Insurance Amendment Bill proposing 100% FDI not possible during winter
The Insurance Amendment Bill, which proposes 100 percent FDI in the insurance sector, may not be introduced in Parliament in the ongoing session, sources said. Some amendments may be required in the draft Bill after receiving comments from stakeholders, sources said.
Given the limited time, it is difficult to introduce the Bill in the ongoing session, sources said, adding however that it may come during the Budget.
The finance ministry has proposed to amend various provisions of the Insurance Act, 1938, including increasing foreign direct investment (FDI) in the insurance sector to 100 percent, reducing premiums, and providing for a composite license.
The Department of Financial Services (DFS) has sought public comments on the proposed amendments on December 10. As per the proposal, the FDI limit in Indian insurance companies will be increased from 74 percent to 100 percent.
This is the second public consultation that DFS is seeking regarding proposed amendments to the Insurance Act of 1938, the Life Insurance Corporation Act of 1956, and the Insurance Regulatory Authority and Development Act, 1999.

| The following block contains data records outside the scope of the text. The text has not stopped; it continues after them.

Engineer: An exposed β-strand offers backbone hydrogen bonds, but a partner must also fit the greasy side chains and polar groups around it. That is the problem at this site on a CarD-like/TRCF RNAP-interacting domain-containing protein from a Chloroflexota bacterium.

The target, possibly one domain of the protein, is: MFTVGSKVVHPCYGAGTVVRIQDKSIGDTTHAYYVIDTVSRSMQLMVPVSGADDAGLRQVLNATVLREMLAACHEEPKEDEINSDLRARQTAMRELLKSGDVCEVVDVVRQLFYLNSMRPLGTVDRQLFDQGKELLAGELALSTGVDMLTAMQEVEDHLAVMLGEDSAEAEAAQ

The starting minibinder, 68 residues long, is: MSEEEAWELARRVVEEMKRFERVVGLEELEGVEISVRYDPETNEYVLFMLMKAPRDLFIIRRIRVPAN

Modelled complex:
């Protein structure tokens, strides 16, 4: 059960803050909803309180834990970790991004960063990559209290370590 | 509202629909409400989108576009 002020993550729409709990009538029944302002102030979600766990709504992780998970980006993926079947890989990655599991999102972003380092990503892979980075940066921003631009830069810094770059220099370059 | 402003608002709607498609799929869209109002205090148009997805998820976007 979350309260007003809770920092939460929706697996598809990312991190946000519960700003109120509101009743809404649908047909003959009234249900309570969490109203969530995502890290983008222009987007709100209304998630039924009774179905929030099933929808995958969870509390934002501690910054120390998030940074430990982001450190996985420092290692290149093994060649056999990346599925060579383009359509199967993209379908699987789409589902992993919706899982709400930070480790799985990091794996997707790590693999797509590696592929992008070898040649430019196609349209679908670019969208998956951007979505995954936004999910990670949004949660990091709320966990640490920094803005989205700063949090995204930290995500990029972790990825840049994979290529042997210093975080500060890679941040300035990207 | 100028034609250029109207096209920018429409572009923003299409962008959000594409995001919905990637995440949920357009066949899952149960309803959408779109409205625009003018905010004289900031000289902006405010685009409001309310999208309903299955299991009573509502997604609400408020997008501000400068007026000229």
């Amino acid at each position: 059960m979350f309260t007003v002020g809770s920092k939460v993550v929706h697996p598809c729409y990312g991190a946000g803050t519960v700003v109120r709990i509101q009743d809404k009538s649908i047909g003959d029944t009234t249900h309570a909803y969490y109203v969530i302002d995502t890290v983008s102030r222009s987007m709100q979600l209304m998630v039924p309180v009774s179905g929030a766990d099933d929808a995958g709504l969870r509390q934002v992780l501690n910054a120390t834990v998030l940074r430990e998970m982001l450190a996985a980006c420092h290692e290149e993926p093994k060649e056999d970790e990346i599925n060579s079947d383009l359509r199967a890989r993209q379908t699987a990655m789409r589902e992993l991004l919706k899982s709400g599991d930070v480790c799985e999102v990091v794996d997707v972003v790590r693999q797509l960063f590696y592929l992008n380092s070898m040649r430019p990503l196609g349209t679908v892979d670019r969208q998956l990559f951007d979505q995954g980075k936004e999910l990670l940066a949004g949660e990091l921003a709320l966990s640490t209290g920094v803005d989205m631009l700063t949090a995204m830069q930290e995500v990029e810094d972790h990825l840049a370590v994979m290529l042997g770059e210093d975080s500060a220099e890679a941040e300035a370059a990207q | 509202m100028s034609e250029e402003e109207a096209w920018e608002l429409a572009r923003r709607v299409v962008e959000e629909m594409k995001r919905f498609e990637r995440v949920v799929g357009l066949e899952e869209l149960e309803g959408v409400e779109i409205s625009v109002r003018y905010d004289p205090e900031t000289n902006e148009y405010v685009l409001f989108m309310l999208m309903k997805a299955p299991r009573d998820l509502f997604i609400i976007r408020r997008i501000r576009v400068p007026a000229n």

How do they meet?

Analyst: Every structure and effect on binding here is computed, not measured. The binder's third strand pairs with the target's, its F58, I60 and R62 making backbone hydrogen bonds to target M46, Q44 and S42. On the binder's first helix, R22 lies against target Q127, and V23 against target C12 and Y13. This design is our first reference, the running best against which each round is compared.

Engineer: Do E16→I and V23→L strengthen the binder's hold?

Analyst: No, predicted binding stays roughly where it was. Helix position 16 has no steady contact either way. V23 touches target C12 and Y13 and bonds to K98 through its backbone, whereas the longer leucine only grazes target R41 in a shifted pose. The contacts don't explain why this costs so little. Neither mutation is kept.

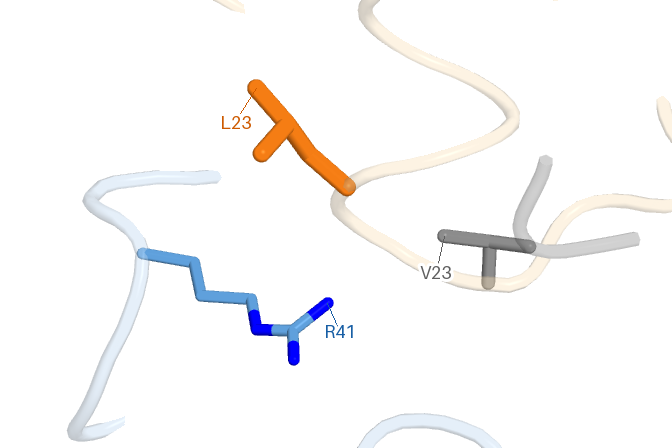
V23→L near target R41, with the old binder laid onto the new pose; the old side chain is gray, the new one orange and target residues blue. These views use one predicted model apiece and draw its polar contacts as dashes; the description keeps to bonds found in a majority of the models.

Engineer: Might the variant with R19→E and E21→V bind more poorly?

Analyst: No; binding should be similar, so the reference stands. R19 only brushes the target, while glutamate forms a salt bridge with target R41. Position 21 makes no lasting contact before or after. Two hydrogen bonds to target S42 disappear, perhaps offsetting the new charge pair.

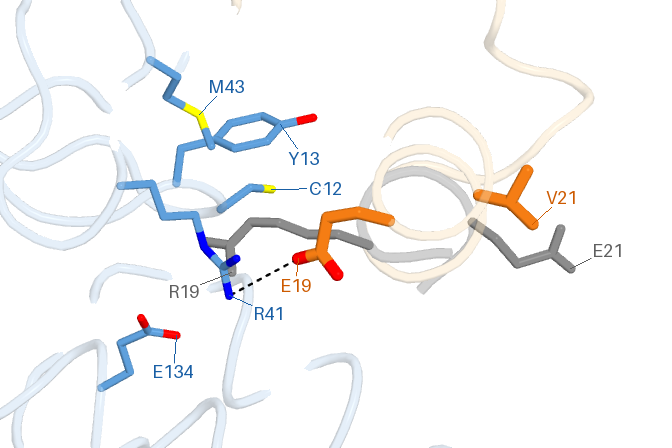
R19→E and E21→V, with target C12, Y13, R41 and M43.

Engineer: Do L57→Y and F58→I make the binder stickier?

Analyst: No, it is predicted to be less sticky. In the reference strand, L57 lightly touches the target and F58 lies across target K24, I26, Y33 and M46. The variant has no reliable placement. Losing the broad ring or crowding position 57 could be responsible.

The finance ministry in December 2022 invited comments on the proposed amendments to the Insurance Act, 1938, and the Insurance Development Act, 1999.
According to a recent office memorandum, it is proposed to amend certain provisions of the insurance law to ensure affordability and affordability of insurance to citizens, promote the expansion and development of the insurance industry, and simplify business processes.
In this regard, a comprehensive review of the regulatory framework governing the sector has been undertaken in consultation with the Insurance Regulatory and Development Authority of India (IRDAI) and the industry, it said.
The proposed amendments are mainly focused on improving the interests of policyholders, improving their financial security, and facilitating the entry of many players into the insurance market leading to economic growth and job creation, the memorandum said.
Such reforms will help improve the efficiency of the insurance industry, ease of doing business and improve insurance penetration to achieve the goal of ‘Insurance for All by 2047’, it said.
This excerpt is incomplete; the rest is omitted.